I decided in retirement to learn enough Greek to be able to grapple with conceptual terms for myself. I started on my own with a bilingual edition of the Gospel of St. John, then went to the first book of the Iliad . But the study of Greek soon led me far afield into the Greek poets and Greek literature generally. Their exploration continues to be a joy.
But the more I fell in love with the Greeks, the more agonizing grew the spectacle of Socrates before his judges. It horrified me as a civil libertarian. It shook my Jeffersonian faith in the common man. It was a black mark for Athens and the freedom it symbolized. How could the trial of Socrates have happened in so free a society? How could Athens have been so untrue to itself?

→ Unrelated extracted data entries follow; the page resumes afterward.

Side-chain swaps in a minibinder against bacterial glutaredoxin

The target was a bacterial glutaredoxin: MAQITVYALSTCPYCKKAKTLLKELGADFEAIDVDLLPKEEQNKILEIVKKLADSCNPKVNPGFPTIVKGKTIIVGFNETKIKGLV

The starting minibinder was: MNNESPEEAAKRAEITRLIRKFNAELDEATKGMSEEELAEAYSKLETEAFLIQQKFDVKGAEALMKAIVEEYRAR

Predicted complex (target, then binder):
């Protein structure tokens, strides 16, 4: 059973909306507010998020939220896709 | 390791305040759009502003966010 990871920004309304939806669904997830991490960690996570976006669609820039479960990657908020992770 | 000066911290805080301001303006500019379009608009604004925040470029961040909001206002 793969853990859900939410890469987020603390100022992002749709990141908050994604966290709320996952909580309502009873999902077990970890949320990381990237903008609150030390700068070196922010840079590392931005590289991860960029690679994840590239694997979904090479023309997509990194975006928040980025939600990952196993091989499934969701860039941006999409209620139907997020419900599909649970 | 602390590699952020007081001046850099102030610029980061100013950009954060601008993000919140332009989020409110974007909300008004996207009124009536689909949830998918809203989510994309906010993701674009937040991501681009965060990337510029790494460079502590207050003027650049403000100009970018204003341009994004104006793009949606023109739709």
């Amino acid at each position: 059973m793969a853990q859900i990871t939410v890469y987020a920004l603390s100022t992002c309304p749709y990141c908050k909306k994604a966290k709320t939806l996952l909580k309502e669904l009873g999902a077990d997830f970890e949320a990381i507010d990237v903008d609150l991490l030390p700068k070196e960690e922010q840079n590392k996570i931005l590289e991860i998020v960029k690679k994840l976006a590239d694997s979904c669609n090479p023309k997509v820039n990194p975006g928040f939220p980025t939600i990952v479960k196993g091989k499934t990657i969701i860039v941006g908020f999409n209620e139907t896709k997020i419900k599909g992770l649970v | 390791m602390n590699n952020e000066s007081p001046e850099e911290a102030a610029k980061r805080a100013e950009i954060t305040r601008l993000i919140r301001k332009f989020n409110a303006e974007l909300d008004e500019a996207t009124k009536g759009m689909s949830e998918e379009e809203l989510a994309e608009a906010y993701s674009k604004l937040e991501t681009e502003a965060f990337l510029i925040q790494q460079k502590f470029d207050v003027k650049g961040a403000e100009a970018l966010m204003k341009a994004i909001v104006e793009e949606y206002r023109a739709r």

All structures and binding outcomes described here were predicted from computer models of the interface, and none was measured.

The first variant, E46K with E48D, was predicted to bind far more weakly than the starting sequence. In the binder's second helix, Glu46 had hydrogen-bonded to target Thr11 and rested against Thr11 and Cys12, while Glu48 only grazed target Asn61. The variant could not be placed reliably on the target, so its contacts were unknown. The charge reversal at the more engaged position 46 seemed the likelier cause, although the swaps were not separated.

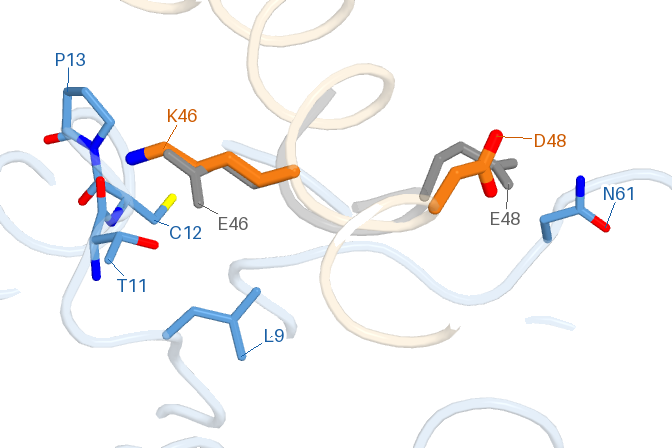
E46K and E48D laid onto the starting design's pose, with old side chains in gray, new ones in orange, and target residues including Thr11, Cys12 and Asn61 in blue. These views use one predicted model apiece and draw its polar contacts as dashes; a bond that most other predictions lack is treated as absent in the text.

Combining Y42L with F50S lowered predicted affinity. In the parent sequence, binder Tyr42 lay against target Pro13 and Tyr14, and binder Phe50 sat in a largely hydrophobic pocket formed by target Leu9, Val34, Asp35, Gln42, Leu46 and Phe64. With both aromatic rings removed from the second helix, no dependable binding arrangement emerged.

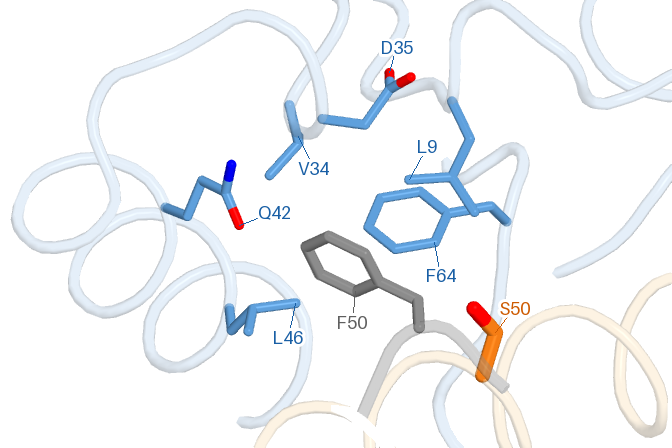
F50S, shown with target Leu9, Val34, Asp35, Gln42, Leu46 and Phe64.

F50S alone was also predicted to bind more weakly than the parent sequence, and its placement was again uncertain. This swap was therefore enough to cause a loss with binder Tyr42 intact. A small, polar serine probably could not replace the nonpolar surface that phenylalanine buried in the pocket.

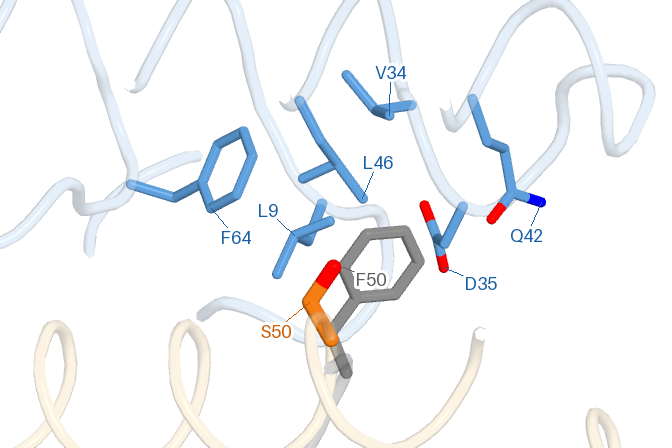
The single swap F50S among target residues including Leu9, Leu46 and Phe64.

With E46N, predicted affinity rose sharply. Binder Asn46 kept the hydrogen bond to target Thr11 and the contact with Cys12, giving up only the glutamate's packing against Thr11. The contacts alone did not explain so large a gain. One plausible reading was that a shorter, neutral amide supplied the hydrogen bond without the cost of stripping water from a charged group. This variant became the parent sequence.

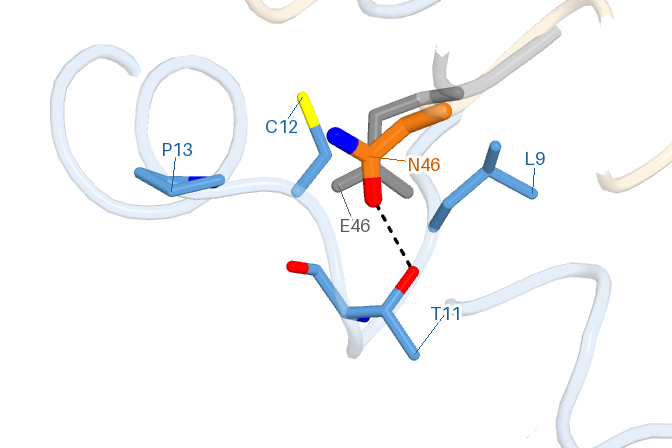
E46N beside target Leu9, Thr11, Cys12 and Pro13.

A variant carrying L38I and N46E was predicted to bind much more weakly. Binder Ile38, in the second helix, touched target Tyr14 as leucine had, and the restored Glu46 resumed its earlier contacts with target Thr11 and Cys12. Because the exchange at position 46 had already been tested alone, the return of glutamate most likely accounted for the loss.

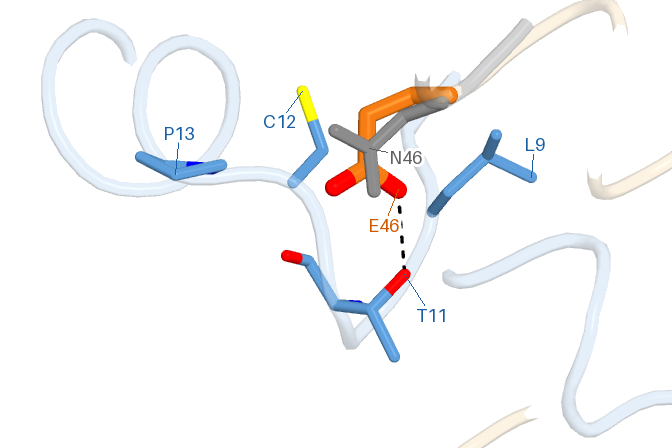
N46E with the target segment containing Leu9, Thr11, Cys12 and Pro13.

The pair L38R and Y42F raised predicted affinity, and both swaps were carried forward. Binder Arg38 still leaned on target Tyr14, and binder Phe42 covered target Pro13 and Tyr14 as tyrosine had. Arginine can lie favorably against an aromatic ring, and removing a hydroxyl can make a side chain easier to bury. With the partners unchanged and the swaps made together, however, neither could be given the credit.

This book is the fruit of that torment. I set out to discover how it could have happened. I could not defend the verdict when I started and I cannot defend it now. But I wanted to find out what Plato does not tell us, to give the Athenian side of the story, to mitigate the citys crime and thereby remove some of the stigma the trial left on democracy and on Athens.
No other trial, except that of Jesus, has left so vivid an impression on the imagination of Western man as that of Socrates. The two trials have much in common. There is no independent contemporary account of either, not even a fragmentary allusion. We have no transcripts, no court records. We do not hear the prosecution. We know the story only as told later by loving disciples.
In the case of Socrates, we do have the indictment. But we do not have what lawyers call a bill of particulars the specific charges rather than the general allegations. We do not know under what law or laws the charges were brought.
Both Jesus and Socrates achieved immortality through martyrdom. For Christian theology, the Crucifixion fulfilled the divine mission. But for Socrates even martyrdom would not have been enough. Socrates left no writings of his own. Of his many and diverse disciples there have survived only the writings of Plato and Xenophon. If only Xenophons recollections of Socrates had survived, even the final cup of hemlock would not have been enough to immortalize him. (The Socrates of Xenophon is rather platitudinous and banal, sometimes a downright philistine, capable even in one passage of Xenophons Memorabilia his recollections of Socrates of jokingly offering to act as a panderer to a well-known Athenian courtesan.) Had Socrates been acquitted, had he died comfortably of old age, he might now be remembered only as a minor Athenian eccentric, a favorite butt of the comic poets.